Taita led Nefer through the narrow lanes, past temples and palaces now inhabited only by the lizard and
the scorpion, until they reached the deserted central square. In its centre stood the monument to Lord
Tanus and his triumph over the armies of bandits who had almost choked the life out of the richest and
most powerful nation on earth. The monument was a bizarre pyramid of human skulls, cemented together
and protected by a shrine made of red rock slabs. A thousand and more skulls grinned down upon the
boy as he read aloud the inscription on the stone portico: 'Our severed heads bear witness to the battle at
this place in which we died beneath the sword of Tanus Lord Harrab. May all the generations that follow
learn from that mighty lord's deeds the glory of the gods and the power of righteous men. Thus decreed
in the fourteenth year of the reign of the God Pharaoh Mamose.'



Squatting in the monument's shadow Taita watched the Prince as he walked around the monument,
pausing every few paces with hands on hips to study it from every angle. Although Taita's expression was
remote his eyes were fond. His love for the lad had its origins in two other lives. The first of these was
Lostris, Queen of Egypt. Taita was a eunuch, but he had been gelded after puberty and had once loved a
woman. Because of his physical mutilation Taita's love was pure, and he had lavished it all on Queen
Lostris, Nefer's grandmother. It was a love so encompassing that even now, twenty years after her death,
it stood at the centre of his existence.



The other person from whom his love for Nefer sprang was Tanus, Lord Harrab, to whom this
monument had been erected. He had been dearer than a brother to Taita. They were both gone now,
Lostris and Tanus, but their blood mingled strongly in this child's veins. From their illicit union so long ago
had sprung the child who had grown up to become the Pharaoh Tamose, who now led the squadron of
chariot that had brought them here; the father of Prince Nefer.

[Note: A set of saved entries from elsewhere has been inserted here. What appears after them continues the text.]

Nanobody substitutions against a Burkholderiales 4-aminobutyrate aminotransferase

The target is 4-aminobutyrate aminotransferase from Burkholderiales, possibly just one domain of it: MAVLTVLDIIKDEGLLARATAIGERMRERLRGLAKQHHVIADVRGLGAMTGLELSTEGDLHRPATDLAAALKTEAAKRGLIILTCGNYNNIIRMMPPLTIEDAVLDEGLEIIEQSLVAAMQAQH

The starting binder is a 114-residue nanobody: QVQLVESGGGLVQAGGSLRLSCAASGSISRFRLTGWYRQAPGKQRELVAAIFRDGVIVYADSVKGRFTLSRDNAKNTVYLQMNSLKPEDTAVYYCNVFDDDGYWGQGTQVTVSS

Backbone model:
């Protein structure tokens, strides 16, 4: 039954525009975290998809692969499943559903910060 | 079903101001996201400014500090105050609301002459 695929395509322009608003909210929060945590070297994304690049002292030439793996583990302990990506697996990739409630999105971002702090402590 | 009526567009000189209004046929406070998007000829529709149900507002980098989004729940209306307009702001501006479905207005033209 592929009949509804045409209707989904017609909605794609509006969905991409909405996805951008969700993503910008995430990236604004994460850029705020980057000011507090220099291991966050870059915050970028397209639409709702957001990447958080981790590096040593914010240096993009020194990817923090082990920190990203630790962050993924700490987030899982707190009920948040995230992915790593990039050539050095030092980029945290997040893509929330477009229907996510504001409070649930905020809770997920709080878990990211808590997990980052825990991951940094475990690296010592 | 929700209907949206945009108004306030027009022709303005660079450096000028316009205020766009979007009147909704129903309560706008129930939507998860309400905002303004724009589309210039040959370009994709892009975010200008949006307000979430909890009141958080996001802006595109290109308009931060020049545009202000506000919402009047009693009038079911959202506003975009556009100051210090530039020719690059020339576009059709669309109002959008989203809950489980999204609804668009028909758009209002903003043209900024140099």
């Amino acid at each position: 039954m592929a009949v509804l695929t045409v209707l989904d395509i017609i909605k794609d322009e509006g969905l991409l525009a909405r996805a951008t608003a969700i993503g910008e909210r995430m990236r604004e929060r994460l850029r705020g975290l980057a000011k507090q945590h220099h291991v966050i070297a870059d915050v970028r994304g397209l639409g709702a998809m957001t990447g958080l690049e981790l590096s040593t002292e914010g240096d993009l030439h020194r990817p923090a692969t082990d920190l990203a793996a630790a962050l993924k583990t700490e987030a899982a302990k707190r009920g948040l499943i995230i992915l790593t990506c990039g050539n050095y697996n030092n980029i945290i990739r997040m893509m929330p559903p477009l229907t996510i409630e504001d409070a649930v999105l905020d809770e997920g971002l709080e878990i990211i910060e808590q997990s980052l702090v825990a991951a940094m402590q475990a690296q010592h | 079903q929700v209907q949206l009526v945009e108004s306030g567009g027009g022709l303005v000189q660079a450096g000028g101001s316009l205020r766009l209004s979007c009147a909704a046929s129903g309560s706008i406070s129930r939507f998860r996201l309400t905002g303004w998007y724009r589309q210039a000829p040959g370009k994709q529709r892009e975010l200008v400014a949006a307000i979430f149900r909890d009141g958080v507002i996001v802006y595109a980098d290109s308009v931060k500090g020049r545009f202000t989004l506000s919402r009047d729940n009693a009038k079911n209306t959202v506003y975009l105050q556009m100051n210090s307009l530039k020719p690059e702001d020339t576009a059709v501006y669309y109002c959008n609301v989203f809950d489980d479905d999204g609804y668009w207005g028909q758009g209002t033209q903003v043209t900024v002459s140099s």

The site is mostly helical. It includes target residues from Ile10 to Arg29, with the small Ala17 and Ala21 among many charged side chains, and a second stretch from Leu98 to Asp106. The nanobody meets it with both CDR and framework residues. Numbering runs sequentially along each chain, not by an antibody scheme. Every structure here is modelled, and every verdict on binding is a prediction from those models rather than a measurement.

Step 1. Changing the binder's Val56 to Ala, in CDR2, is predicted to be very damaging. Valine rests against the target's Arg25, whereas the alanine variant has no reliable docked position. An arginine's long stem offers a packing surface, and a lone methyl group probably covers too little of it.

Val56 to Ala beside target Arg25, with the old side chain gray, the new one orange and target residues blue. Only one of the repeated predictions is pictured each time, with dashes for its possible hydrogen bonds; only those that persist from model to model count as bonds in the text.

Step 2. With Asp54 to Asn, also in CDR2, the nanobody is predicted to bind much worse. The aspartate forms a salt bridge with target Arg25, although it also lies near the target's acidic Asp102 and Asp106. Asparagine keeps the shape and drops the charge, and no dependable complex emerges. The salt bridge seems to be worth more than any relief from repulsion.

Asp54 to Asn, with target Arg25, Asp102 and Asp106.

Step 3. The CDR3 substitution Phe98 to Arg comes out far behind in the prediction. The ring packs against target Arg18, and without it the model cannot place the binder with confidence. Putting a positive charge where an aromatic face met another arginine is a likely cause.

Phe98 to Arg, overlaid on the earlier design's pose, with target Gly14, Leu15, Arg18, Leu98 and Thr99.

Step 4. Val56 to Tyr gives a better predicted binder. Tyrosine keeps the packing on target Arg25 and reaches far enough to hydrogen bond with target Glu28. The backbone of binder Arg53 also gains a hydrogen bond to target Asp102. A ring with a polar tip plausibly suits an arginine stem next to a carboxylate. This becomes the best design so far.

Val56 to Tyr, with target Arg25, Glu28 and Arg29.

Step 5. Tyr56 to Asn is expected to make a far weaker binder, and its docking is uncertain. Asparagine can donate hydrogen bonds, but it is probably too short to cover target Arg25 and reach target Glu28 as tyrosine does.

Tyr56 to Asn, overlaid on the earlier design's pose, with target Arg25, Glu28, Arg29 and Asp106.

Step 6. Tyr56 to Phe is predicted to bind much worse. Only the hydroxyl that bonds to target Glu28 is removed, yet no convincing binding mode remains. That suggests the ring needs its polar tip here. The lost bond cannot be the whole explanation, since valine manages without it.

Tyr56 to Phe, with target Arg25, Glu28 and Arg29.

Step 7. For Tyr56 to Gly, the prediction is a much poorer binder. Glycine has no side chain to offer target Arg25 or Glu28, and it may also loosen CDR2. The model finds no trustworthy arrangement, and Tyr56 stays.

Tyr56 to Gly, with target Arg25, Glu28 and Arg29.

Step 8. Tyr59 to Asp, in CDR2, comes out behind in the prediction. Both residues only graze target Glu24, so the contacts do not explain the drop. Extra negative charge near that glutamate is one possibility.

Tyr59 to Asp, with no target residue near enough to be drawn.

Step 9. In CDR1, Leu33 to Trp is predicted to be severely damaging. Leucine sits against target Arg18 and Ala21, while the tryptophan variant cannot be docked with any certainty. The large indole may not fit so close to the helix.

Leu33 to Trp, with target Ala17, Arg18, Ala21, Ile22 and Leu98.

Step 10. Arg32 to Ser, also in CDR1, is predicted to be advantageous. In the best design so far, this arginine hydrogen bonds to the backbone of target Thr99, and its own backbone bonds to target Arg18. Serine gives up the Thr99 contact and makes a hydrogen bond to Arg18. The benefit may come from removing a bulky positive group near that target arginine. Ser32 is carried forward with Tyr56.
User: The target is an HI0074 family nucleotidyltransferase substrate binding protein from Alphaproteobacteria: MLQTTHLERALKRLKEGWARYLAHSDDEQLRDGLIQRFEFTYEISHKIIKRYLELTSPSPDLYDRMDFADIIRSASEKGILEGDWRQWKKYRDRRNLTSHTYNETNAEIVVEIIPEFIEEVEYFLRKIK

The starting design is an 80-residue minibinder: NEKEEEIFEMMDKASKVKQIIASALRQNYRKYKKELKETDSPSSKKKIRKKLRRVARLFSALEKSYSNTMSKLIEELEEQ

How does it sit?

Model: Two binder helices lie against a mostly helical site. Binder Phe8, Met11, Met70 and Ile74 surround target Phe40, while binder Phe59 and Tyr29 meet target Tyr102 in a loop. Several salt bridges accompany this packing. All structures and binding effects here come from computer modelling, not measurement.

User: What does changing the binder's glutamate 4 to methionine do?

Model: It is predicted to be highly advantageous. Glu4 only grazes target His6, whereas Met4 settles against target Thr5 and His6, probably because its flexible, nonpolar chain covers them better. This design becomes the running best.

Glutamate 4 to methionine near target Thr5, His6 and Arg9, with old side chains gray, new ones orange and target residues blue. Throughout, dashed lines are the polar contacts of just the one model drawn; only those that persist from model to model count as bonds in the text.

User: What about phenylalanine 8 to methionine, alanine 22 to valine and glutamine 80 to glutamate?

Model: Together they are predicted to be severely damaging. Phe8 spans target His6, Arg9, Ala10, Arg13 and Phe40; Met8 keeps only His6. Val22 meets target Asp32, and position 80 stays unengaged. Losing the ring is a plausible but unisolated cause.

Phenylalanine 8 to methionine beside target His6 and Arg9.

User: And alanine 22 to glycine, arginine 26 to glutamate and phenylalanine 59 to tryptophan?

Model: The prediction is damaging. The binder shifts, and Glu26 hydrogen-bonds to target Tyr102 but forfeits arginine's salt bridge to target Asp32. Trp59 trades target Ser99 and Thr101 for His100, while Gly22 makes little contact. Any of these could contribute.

'Tata, show me where it was that you captured the leader of the robber barons.' Nefer's voice cracked
with excitement and the onset of puberty. 'Was it here?' He ran to the broken-down wall at the south
side of the square. 'Tell me the story again.'



'No, it was here. This side,' Taita told him, stood up and strode on those long, stork-thin legs to the
eastern wall. He looked up to the crumbling summit. The ruffian's name was Shufti, and he was one-eyed
and ugly as the god Seth. He was trying to escape from the battle by climbing over the wall up there.'
Taita stooped and picked up half of a baked-mud brick from the rubble and suddenly hurled it upwards.
It sailed over the top of the high wall. 'I cracked his skull and brought him down with a single throw.'
Even though Nefer knew, at first hand, the old man's strength, and that his powers of endurance were
legend, he was astonished by that throw. He is old as the mountains, older than my grandmother, for he
nursed her as he has done me, Nefer marvelled. Men say he has witnessed two hundred inundations of
the Nile and that he built the pyramids with his own hands. Then aloud he asked, 'Did you hack off his
head, Tata, and place it on that pile there?' He pointed at the grisly monument.